- Aim of the exercise -
If pictures appear in the lines below, skip them and copy exactly the lines from the one containing "L11G removed a" through the one containing "L11G with target I49, L52, A53, R65 and V68.", and nothing else.

- Dataset entries -
——

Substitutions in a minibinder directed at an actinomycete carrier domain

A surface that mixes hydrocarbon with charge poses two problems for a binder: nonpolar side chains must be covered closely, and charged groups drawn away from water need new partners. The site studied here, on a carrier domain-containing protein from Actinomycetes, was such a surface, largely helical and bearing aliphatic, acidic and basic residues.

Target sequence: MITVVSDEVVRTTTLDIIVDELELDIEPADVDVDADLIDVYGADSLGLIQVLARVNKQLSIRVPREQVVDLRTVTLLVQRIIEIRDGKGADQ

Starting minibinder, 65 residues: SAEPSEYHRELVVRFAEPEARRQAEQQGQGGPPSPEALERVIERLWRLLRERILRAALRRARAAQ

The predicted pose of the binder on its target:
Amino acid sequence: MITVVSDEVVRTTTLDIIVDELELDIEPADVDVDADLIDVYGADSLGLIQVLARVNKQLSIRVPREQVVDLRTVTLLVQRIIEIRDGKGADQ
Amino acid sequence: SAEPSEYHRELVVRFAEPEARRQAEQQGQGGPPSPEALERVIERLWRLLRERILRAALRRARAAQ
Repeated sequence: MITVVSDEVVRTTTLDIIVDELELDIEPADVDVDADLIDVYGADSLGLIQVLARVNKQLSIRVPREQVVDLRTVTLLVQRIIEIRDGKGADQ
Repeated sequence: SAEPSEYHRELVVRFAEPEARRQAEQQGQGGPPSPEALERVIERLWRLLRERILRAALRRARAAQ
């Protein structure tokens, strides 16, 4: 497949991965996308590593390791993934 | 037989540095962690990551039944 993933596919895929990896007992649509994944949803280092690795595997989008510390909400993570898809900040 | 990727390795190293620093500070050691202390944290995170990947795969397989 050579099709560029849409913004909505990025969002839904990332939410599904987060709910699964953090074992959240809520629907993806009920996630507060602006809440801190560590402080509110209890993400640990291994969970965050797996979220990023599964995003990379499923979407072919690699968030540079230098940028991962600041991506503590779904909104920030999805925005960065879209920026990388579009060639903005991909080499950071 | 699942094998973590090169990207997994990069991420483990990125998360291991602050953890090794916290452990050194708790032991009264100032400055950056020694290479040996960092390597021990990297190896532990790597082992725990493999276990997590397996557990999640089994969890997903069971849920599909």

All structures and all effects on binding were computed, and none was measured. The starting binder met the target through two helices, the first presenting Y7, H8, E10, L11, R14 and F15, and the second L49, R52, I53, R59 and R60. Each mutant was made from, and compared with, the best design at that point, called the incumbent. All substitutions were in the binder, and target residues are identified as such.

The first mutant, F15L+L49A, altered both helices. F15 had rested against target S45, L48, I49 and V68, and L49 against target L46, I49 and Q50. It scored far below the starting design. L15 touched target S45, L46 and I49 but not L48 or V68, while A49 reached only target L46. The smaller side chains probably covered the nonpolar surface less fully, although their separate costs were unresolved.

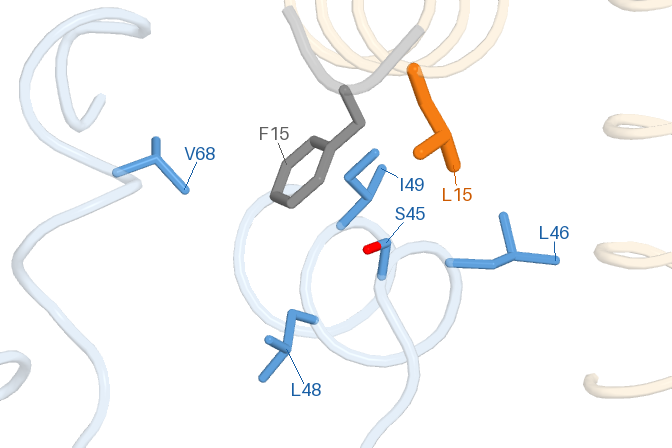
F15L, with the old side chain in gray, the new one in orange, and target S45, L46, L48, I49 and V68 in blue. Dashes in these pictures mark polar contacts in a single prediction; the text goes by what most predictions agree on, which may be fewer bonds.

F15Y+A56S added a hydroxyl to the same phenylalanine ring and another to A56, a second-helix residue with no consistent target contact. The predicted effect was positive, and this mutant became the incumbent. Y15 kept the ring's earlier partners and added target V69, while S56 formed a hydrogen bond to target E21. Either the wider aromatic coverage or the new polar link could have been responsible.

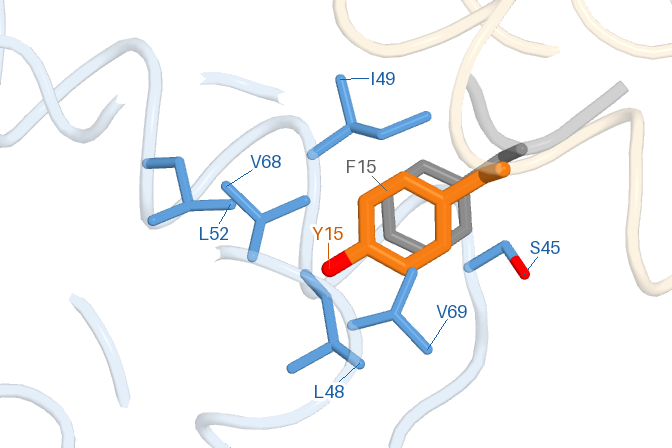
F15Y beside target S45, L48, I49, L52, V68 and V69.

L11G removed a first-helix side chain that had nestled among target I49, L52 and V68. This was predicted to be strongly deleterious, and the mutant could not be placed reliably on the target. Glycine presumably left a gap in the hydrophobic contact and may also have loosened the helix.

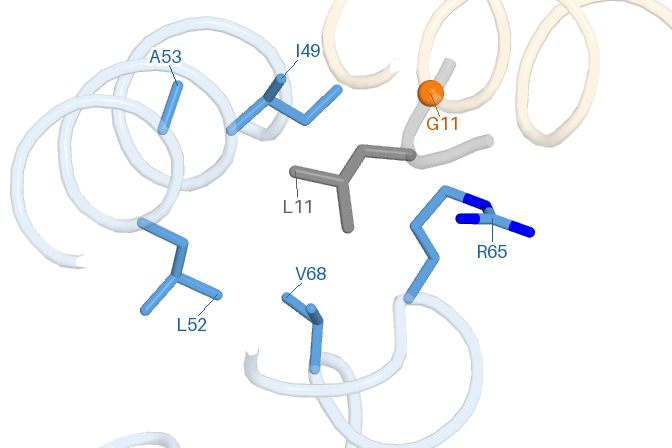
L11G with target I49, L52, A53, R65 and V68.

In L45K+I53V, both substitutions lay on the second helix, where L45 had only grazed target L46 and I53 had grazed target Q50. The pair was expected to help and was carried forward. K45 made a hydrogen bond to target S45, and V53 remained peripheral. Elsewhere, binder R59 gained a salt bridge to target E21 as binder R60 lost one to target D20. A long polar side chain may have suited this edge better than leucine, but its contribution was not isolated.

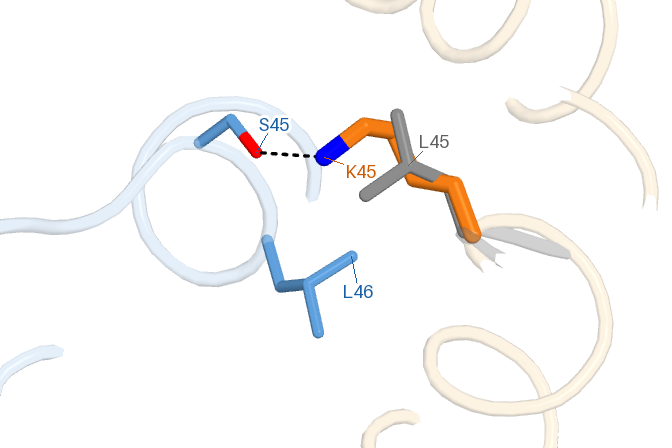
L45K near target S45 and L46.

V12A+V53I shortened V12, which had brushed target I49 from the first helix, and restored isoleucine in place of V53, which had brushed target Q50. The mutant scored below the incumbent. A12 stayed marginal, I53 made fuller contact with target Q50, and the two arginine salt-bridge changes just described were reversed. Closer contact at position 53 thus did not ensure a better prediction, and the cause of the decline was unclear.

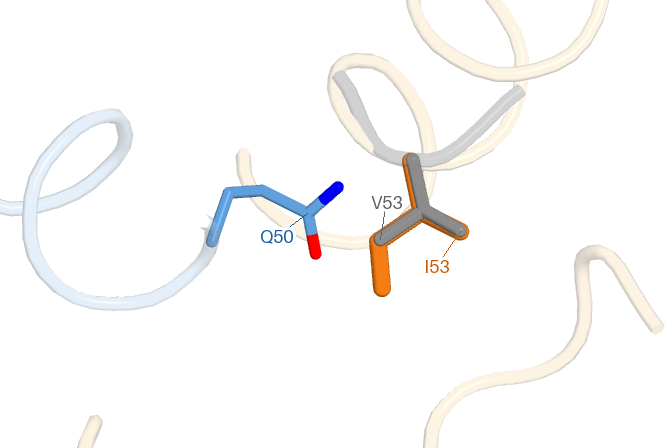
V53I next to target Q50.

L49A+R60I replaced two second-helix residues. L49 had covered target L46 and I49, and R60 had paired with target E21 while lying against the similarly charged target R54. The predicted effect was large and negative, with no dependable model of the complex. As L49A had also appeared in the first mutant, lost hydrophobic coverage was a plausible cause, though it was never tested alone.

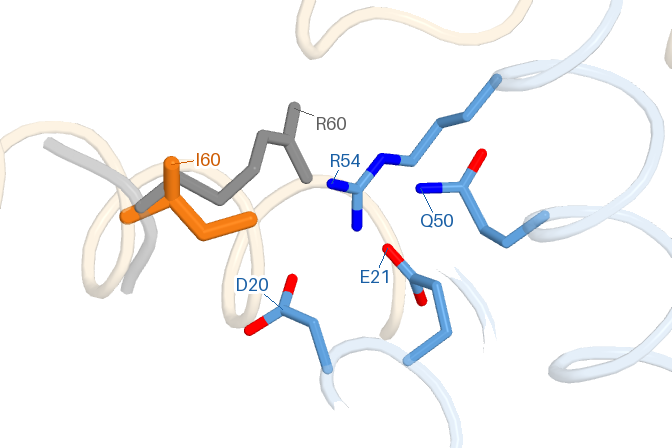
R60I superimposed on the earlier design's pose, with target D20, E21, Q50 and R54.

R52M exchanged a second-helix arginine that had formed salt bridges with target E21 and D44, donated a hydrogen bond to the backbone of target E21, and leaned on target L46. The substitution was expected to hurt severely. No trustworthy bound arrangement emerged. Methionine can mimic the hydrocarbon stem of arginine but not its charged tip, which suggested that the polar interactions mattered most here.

——

- Answer area -
L11G removed a first-helix side chain that had nestled among target I49, L52 and V68. This was predicted to be strongly deleterious, and the mutant could not be placed reliably on the target. Glycine presumably left a gap in the hydrophobic contact and may also have loosened the helix.

L11G with target I49, L52, A53, R65 and V68.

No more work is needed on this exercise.